Comment to Help Save the eCig Industry Against FDA's Purposed Deeming Regulations
When Herbert A. Gilbert filed a patent for his idea of an electronic smokeless device in 1963, he couldn’t have known how big of an impact it would have on the world 50 years later.
From his idea the amazing and ever changing eCig Industry has been developed, Vaper Communities all over the world have been formed and it has helped millions of people make the switch to vaping.
It’s very likely that the FDA will propose to ban all PEVUs, Tanks, Attys, Clearomizers, Tips, Wicks, and of course ALL eLiquids. For this reason, we are urging all Vapers, Vape Shops, retailers and ecig supporters to voice your opinion and submit your comments as soon as possible. The deadline to comment is 11:59 pm (EST), August 8, 2014 and if you have not commented, please do so right away. The number of comments received by the FDA about our issue is critical to how the FDA will decide to treat our products.
Consumers:
Click here for the Call to Action issued by The Consumer Advocates for Smoke-free Alternatives Association (CASAA). CASAA is a volunteer, consumer organization, not an industry representative.
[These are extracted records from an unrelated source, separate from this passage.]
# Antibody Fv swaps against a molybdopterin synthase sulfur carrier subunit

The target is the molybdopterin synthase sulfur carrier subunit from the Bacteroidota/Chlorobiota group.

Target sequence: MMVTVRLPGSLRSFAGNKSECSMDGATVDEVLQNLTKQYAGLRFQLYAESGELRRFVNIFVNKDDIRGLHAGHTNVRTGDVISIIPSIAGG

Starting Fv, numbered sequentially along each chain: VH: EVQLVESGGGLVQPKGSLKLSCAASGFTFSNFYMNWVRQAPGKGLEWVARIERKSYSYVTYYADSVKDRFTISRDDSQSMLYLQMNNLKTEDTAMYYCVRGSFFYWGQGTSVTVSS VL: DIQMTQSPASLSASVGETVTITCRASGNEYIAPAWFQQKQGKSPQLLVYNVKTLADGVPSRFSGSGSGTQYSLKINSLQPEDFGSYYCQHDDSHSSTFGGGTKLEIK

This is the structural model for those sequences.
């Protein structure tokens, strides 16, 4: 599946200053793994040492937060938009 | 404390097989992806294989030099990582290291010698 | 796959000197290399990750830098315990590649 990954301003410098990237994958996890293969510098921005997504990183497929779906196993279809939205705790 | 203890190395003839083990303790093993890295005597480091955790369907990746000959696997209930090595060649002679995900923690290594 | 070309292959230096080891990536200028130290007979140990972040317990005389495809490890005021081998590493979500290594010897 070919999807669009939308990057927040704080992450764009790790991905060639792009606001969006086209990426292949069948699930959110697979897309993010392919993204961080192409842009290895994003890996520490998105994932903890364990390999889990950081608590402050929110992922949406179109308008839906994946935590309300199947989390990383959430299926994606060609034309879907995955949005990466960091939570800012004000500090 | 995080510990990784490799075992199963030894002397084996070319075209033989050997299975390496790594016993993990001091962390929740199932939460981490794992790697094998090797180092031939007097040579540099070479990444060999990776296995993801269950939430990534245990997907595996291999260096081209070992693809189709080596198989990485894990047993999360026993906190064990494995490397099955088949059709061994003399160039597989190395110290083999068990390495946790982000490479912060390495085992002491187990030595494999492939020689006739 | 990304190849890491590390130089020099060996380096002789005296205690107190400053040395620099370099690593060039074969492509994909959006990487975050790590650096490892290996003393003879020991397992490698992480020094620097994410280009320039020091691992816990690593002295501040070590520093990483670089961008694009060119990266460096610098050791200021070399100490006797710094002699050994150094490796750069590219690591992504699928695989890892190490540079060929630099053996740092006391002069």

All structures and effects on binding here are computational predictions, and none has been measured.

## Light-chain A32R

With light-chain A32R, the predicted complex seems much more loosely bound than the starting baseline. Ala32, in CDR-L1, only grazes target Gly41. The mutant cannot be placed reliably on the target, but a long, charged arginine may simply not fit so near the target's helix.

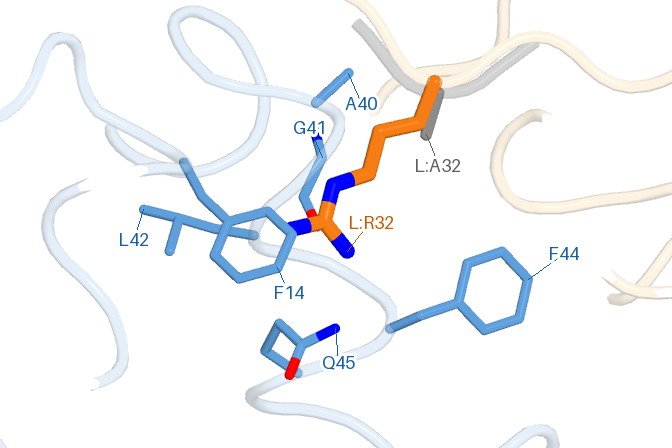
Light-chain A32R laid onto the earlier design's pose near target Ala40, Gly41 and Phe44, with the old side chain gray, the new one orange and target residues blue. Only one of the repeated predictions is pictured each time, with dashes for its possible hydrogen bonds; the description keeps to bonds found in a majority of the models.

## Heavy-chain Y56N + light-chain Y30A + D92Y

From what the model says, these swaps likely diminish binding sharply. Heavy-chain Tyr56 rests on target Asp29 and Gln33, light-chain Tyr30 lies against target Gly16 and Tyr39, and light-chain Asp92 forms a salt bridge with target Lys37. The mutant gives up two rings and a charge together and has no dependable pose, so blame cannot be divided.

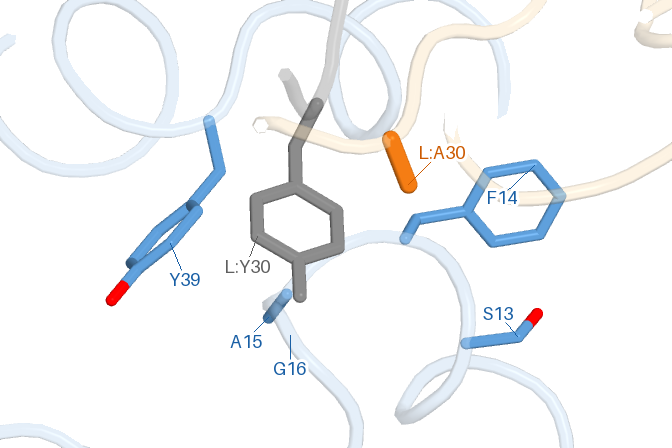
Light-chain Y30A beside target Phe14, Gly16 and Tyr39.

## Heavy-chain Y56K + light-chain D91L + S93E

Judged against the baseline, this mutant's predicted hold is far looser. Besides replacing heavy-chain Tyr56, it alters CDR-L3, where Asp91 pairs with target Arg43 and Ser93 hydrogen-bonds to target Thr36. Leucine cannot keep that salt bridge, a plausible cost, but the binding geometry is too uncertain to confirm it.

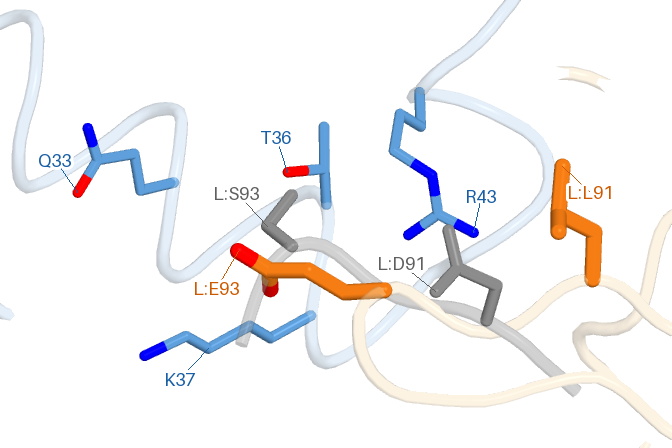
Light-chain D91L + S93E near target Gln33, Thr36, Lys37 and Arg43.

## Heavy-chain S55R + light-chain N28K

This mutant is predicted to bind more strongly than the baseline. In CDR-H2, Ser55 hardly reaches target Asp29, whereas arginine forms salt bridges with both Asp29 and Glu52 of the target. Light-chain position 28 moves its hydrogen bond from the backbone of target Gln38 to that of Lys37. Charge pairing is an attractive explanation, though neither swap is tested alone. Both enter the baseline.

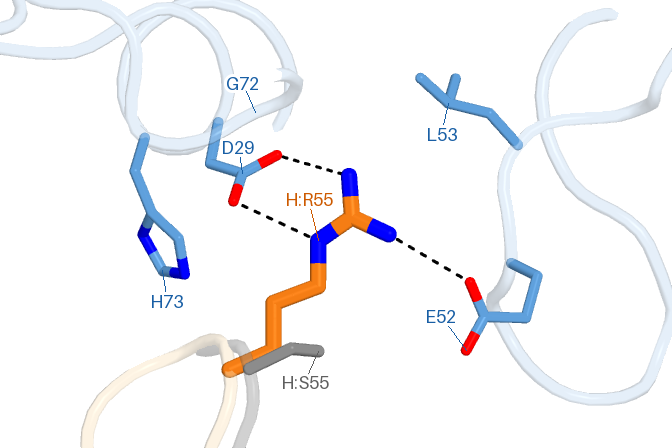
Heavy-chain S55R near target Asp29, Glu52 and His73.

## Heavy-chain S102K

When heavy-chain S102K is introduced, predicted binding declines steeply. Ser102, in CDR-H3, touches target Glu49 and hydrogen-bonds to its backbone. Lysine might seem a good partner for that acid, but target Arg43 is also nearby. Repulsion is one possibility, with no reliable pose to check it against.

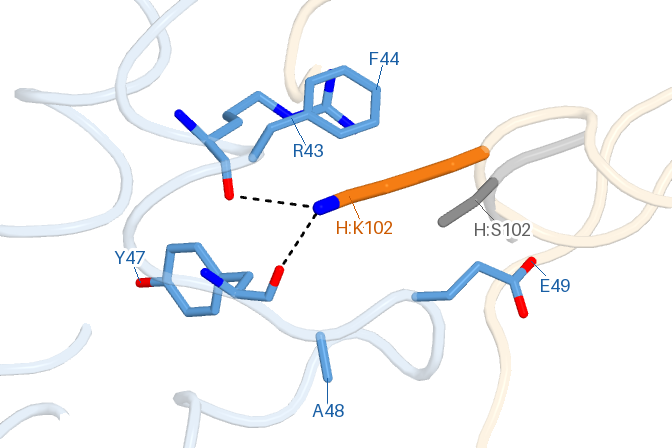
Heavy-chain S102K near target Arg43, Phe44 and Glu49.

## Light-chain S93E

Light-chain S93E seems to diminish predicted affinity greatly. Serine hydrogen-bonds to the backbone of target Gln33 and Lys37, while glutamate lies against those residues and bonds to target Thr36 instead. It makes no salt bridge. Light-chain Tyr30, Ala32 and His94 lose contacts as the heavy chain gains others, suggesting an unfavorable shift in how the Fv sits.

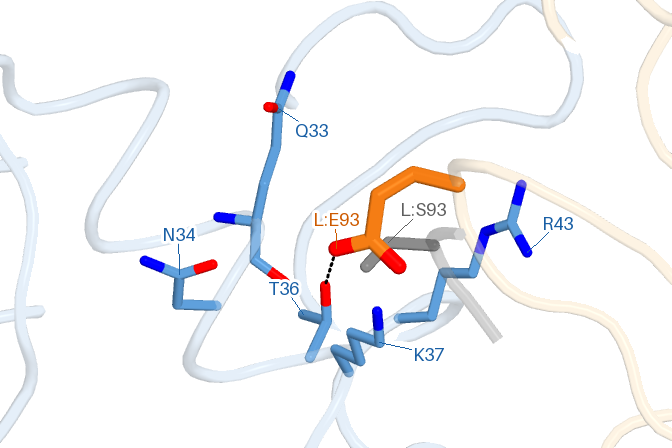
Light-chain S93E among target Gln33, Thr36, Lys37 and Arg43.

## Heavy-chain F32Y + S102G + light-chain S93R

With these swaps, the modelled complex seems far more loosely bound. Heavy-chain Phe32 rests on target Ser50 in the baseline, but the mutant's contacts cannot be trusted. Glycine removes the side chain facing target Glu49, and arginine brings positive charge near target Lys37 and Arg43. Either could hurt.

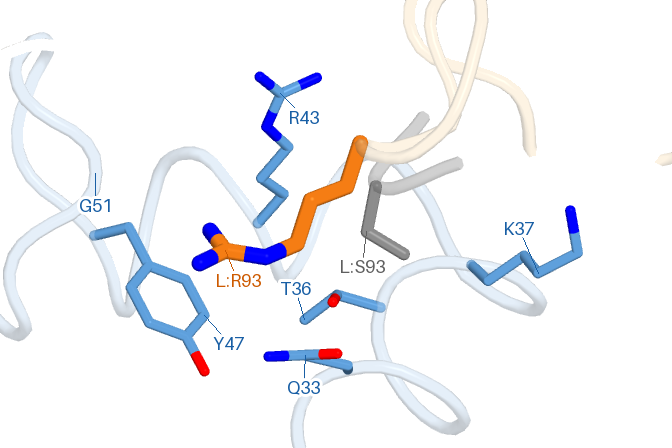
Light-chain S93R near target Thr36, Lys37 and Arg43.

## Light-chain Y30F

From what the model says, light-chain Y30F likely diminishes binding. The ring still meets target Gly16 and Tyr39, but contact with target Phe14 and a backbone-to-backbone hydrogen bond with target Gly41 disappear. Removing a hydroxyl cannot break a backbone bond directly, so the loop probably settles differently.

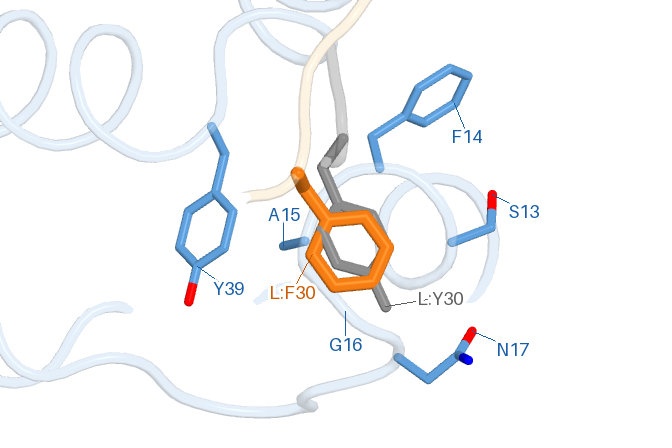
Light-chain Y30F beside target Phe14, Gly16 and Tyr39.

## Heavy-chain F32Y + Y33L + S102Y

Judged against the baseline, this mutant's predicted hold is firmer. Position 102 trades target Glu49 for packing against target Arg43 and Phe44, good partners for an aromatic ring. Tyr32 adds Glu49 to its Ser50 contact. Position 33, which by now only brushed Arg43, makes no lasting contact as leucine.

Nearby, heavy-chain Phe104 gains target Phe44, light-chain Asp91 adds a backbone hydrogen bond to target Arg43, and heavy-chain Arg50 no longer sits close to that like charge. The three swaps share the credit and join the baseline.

Already submitted a comment? Urge others to submit their comments by using the social share buttons below to share with all friends, family and ecig supporters to help the eCig Industry.
Business Owners:
Below you’ll find guidance for your submission as a business owner.
The FSPTCA of 2009 was designed to stem the harms caused by the tobacco industry and to establish tremendous hurdles in the event that the tobacco industry attempted to ever introduce a new product. Those who innovated and have been touched by the vapor industry know vapor products are the anti-tobacco product. It is important to convey this message when preparing your comments for submission.
- Click here to leave your comments.
- Comments longer than 5000 should be uploaded as an attachment.
- Please include the following format in your comments:
- From: [your name]
- To: FDA Center for Tobacco Products
- RE: FDA, Docket No. FDA-2014-N-0189, Regulatory Information Number (RIN) 0910- AG38
In your opening comments be sure to include:
- Years in operation
- Number of Employees
- Number of former smokers in your employ
- Number of locations
Continue with your comments and address, in your own words, the significant and problematic issues below:
- The vapor industry was initiated and innovated by small business owners and entrepreneurs; and thus many aspects of the proposed deeming regulations are troubling, starting with the February 15, 2007 grandfather date. This cutoff date will require that products marketed after 2007 submit either a costly “new tobacco product” application, or a Substantial Equivalency application (“SE”), approving it is equivalent to a predicate product marketed before 2007 (non-existent for most e-cigarettes).
- Explain how dis-similar your products are to the cig-alike products being sold on February 15, 2007, including industry advances in technology.
- In the absence of being able to meet SE, manufacturers will have to file a Pre Market Tobacco Application (PMTA) for every SKU not marketed in 2007 (“new tobacco product”). These applications require costly public health studies (estimated to cost between $1M and $4M per SKU) yet do not address actual health, safety, or quality control issues and provide absolutely no benefit to consumers.
- Calculate the number of SKUs you have to estimate how much it would cost your business to comply.
- Potential public health benefits could be lost if innovation of vapor products is stifled.
- In its efforts to reduce the harm caused by tobacco products the FDA should support the continued innovation and pursuit of the best products available and regulate all products based on the 'continuum of risk' (Section III - Continuum of Nicotine Delivering Products). The FDA has the opportunity to develop a more workable approach for dealing not only with products currently on the market, those being 'deemed', but also new products that may be developed.
- Request that the FDA strike the Proposed Rule as it applies to ecigarettes and move towards a more rational/science-based approach to the regulation of all products based on risks, relative risks, and intended uses. The tobacco, nicotine and alternative products environment changes rapidly and will continue to do so in the coming months and years, therefore the FDA must be able to make the necessary adjustments.
Once you’ve addressed the concerns above in your own words, offer viable solutions and concessions to address legitimate concerns:
- We understand the need for reasonable regulation and therefore support separate and more appropriate regulation of vapor products potentially based, at most in part, on the “self-executing provisions of the Tobacco Control Act”. As a business I support:
- Enforcement authority against products determined to be adulterated and misbranded
- Provision and enforcement of good manufacturing practices (GMP), if appropriately tailored to address manufacturing of ecigarettes and distinct from manufacturing of tobacco products
- Requiring submission of ingredient listing and reporting of harmful constituents
- Requiring registration and product listing for all e-cigarette products
- As there is no reliable evidence that flavors have long-term effects on public health or are likely to initiate cigarette and/or dual use, including use by minors we support marketing of products and flavors exclusively to adults.